Delete the Bezier circle. We'll look at the more general case of Bezier curves. Our goal is to create a mask using Bezier curves, and then to convert it to a mesh.

Start with adding the Bezier curve, with Space-Add-Curve-Bezier Curve. A Bezier curve is a curved line called a spline. At either end are control vertices, which you can select, grab, and move around. In addition to the control vertices, one at either end, there are lines that extend out, which are called control handles. You can select a handle, move it in or out. You control the shape of the curve by controlling the handle. The handle on the left controls the shape of the spline coming in. The handle on the right controls the shape of the spline coming out.

You can add vertices by pressing the Control key while left clicking with your mouse. We'll add a few vertices to start the face. The handles on either side of the control vertices are purple lines. The handles by default are align handles. The other handle aligns with the one you select. You can change from Align to Free by pressing the H key. The handles turn black and you can turn each one individually. One handle controls how the curve moves into the control vertex, the other controls how the curve move out of the control vertex.

For creating a simple outline, the easiest choice is Auto, which you turn on with Shift-H. Auto automatically smooths out the curve coming in and out of the spline. So we'll turn on Auto with Shift H.

Control-Left Click creates an additional control vertex, so you can make a shape from an outline. We'll make the face part of the mask first. Then we'll cut out the eyes and the mouth. We'll add more splines to the curve. You can use the handles to control the shape of the curve. You can select a vertex, in which case the handles are selected as well. You can control the curve path through the handles as well.

When you're done with the outline, and you want to close the curve, select a vertex and press the C key. The curve then closes.

You can create straight line handles easily. Select two adjacent vertices and press the V key. V is for Vector. This makes the curve become a straight line. Press Ctrl-Z to undo this because our mask doesn't have straight lines. Frequently, you will have to model an object, such as a wineglass, that is a mixture of straight lines and curves.

You can still edit the face and add more depth to it.

By default, you control the curve in 2D space. You can't move it in 3D space unless you go to the Curve and Surfaces panel and switch on the 3D button. Then you can grab one of the control vertices and move it in 3D space.

We can also make the mask 3D. Turn on the 3D button and you will see perpendicular lines, like a porcupine, jutting out of the curve. You can extend the curve into 3D if you want.

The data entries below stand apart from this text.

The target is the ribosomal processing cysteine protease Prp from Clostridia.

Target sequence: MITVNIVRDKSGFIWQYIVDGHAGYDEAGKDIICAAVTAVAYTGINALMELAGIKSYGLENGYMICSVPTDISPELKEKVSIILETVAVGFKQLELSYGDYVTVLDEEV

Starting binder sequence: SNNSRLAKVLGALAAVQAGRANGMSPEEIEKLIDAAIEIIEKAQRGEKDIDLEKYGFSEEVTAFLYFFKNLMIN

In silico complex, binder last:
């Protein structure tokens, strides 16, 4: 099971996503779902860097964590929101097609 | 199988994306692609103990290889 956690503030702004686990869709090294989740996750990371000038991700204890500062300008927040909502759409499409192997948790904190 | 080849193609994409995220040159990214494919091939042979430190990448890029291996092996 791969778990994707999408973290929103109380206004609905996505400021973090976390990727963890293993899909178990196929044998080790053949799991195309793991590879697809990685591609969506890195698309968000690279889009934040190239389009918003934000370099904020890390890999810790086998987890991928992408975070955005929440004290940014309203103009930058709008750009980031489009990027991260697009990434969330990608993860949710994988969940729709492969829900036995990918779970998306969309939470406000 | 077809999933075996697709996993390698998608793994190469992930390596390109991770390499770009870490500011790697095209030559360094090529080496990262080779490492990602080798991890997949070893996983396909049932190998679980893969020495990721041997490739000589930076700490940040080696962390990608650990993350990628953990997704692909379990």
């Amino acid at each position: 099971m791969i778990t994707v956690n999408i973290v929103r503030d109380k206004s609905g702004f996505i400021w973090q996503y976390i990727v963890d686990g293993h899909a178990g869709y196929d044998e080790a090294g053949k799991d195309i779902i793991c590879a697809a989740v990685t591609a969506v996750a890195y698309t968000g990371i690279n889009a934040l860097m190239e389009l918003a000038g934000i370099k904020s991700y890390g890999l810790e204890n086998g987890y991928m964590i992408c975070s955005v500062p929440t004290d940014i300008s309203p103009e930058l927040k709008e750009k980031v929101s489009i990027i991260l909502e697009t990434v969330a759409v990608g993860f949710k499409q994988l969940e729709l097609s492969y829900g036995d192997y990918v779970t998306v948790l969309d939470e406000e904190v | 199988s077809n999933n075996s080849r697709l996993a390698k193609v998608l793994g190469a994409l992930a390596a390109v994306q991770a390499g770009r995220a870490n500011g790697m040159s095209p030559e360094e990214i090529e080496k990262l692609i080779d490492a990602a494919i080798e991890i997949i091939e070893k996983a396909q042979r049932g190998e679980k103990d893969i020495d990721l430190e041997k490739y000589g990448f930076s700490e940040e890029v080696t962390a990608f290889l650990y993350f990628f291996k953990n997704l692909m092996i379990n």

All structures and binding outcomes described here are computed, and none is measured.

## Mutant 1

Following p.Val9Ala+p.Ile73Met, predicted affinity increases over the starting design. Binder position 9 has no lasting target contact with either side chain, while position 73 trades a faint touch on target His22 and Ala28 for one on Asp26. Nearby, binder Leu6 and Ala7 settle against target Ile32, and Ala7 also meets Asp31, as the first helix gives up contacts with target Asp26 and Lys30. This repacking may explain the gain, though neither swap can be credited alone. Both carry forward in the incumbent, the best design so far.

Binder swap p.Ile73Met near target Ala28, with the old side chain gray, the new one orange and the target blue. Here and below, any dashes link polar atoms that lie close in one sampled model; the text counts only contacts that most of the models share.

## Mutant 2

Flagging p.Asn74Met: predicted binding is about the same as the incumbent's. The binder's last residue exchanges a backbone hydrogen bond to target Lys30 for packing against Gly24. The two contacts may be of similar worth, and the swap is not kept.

Now we'll add two eyes, which will be Bezier circles. Do Space-Add-Curve-Bezier Circle. Scale down the circle and press the G key to move it to where the left eye should be. Note that there's a hole cut out of the face for the eye. Press Shift-D to duplicate the circle. Press the G key and position the second circle to where the right eye should be.

Let's make the mouth using another Bezier curve. Do Space, Add-Curve-Bezier Curve. Press Shift-H to go into Auto mode. Add vertices - CTRL-Left Click - until the shape of the mouth looks right. Then press C to close the curve. Select the vertices of the inner circle, press the S key to scale the mouth. Go into object mode.

The Bezier patch is 2D. Let's extrude the mask to give it some depth. As you increase the Extrude value, the mask gets thicker. You can also bevel the mask to round out the edges. The mask can still be edited as you go.

It's time to turn our mask into a mesh object. To do this, tab out of edit mode, and to convert it, do Alt-C to convert to a mesh. From there, all the mesh functions are available. We'll smooth it and add a subsurf modifier. We can do a lot more, in fact, such as changing to face mode and extruding some faces to create a nose, or grabbing some faces and moving them.

To sum up, working with curves is a powerful addition to your modeling arsenal. If you can visualize your object from a curved outline, using curves, including Bezier curves, is a powerful way to create a Blender object from your outline.